Chennai, March 23: Tamil Nadu will have to devise concrete strategies to maintain its fiscal plans within limits if its gross state domestic product (GSDP) fails to grow at the expected 4.61 percent, rating agency India Ratings and Research said Saturday.
The rating agency in its report “Tamil Nadu’s Weak Growth Suggests Fiscal Slippages” said the state’s GSDP growth as per advance estimates could be 4.61 percent in fiscal 2012-13 mirroring its expectation of a fall in growth.
India Ratings said: “If the state GSDP growth underperforms expectations, concrete strategies would be required to keep its fiscal plans on track.”
Presenting the budget Thursday, state Finance Minister O.Panneerselvam said that the the severe drought and crop failure has hit the state badly in the primary sector, which has ultimately affected service sector growth as well.
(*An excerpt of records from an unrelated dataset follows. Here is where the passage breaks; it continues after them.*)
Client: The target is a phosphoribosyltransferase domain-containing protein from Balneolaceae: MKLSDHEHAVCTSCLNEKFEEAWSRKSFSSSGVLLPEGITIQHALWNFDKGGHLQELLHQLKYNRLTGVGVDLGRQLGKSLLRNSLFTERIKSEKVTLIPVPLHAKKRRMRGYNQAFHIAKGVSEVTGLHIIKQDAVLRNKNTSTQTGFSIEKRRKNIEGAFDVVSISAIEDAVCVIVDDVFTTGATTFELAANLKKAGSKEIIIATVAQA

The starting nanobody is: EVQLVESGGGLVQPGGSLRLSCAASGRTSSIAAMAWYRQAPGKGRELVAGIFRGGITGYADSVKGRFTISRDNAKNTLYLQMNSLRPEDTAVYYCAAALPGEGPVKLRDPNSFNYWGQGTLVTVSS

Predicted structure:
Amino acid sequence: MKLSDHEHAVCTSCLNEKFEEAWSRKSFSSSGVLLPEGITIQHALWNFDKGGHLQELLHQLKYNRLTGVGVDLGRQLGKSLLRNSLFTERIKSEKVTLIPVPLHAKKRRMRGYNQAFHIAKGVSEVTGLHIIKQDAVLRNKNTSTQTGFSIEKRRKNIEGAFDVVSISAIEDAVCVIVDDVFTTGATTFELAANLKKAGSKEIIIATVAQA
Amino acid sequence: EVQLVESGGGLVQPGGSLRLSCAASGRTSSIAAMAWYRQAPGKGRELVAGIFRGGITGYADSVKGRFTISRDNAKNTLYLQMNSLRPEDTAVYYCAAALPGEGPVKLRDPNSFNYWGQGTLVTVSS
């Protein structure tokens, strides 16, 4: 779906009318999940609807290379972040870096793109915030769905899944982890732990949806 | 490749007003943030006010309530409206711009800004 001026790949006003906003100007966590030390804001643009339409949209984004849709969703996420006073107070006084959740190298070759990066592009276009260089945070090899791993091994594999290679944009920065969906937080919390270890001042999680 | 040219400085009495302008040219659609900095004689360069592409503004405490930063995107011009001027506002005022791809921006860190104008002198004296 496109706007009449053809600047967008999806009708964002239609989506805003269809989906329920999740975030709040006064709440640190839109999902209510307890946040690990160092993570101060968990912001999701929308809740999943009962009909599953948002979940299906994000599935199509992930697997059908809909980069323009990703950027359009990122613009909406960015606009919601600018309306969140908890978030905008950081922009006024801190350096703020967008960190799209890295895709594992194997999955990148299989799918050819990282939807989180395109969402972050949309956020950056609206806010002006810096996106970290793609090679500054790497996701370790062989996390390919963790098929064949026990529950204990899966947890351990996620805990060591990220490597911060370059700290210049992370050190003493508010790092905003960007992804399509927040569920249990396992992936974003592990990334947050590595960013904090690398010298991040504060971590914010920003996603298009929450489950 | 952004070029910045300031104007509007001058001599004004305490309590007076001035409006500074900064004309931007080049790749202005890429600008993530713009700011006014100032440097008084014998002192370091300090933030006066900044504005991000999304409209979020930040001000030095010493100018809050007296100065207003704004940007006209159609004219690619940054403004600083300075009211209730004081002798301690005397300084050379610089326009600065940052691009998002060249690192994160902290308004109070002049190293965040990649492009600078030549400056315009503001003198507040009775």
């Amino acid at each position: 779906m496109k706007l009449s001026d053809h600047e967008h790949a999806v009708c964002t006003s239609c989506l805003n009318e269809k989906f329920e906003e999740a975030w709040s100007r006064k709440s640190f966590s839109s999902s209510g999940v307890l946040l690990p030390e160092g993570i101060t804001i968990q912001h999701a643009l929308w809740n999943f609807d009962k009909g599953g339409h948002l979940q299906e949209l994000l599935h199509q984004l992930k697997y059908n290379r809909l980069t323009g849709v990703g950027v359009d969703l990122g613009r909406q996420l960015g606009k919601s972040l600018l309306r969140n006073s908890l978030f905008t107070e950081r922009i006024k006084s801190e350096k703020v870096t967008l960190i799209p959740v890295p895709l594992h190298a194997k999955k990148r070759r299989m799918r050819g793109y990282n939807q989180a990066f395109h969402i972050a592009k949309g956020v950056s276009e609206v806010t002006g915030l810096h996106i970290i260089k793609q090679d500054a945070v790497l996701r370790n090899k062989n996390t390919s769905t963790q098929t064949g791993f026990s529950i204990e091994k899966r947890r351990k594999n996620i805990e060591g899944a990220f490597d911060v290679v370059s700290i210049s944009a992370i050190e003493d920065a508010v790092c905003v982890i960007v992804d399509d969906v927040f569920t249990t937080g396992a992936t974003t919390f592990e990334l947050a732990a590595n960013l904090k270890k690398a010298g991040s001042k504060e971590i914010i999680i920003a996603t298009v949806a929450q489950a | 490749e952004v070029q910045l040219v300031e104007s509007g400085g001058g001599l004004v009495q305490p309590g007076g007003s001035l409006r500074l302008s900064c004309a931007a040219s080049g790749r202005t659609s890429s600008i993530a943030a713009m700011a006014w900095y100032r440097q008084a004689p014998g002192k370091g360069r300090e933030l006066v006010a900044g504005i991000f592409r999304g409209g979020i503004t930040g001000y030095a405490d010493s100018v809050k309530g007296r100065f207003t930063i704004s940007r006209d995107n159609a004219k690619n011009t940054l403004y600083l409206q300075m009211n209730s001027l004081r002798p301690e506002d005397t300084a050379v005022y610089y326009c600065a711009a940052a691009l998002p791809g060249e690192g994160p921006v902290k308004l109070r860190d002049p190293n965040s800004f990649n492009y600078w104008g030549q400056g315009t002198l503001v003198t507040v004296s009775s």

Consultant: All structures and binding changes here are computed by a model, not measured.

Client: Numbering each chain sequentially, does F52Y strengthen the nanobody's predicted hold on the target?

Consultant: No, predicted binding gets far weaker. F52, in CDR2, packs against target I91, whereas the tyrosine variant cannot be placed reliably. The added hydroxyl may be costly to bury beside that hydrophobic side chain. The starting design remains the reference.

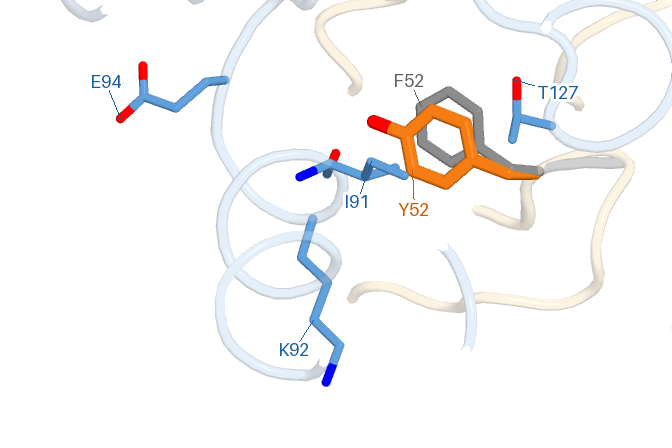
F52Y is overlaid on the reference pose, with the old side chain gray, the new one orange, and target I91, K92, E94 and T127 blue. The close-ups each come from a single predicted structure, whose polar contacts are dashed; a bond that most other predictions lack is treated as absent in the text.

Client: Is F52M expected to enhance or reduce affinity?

“The general economic slowdown in the national economy and shortage of power has hampered growth in the manufacturing sector,” he said.
According to India Ratings, the current economic climate and power crisis have impacted the industrial production outside the capital (Chennai).
“The global links of the textile and auto sectors in the past have fatally affected the state’s economic performance,” the rating agency said.
It said the government has the financial strength to shoulder additional liability and debt dynamics towards the financial restructuring of its power distribution company.
The state debt-GSDP ratio will be at 18.98 percent this fiscal and likely to be 19.97 percent next fiscal, the rating agency said.
Terming the state’s revenue projections as optimistic, India Ratings said it may result in low revenue realisations in 2013-14.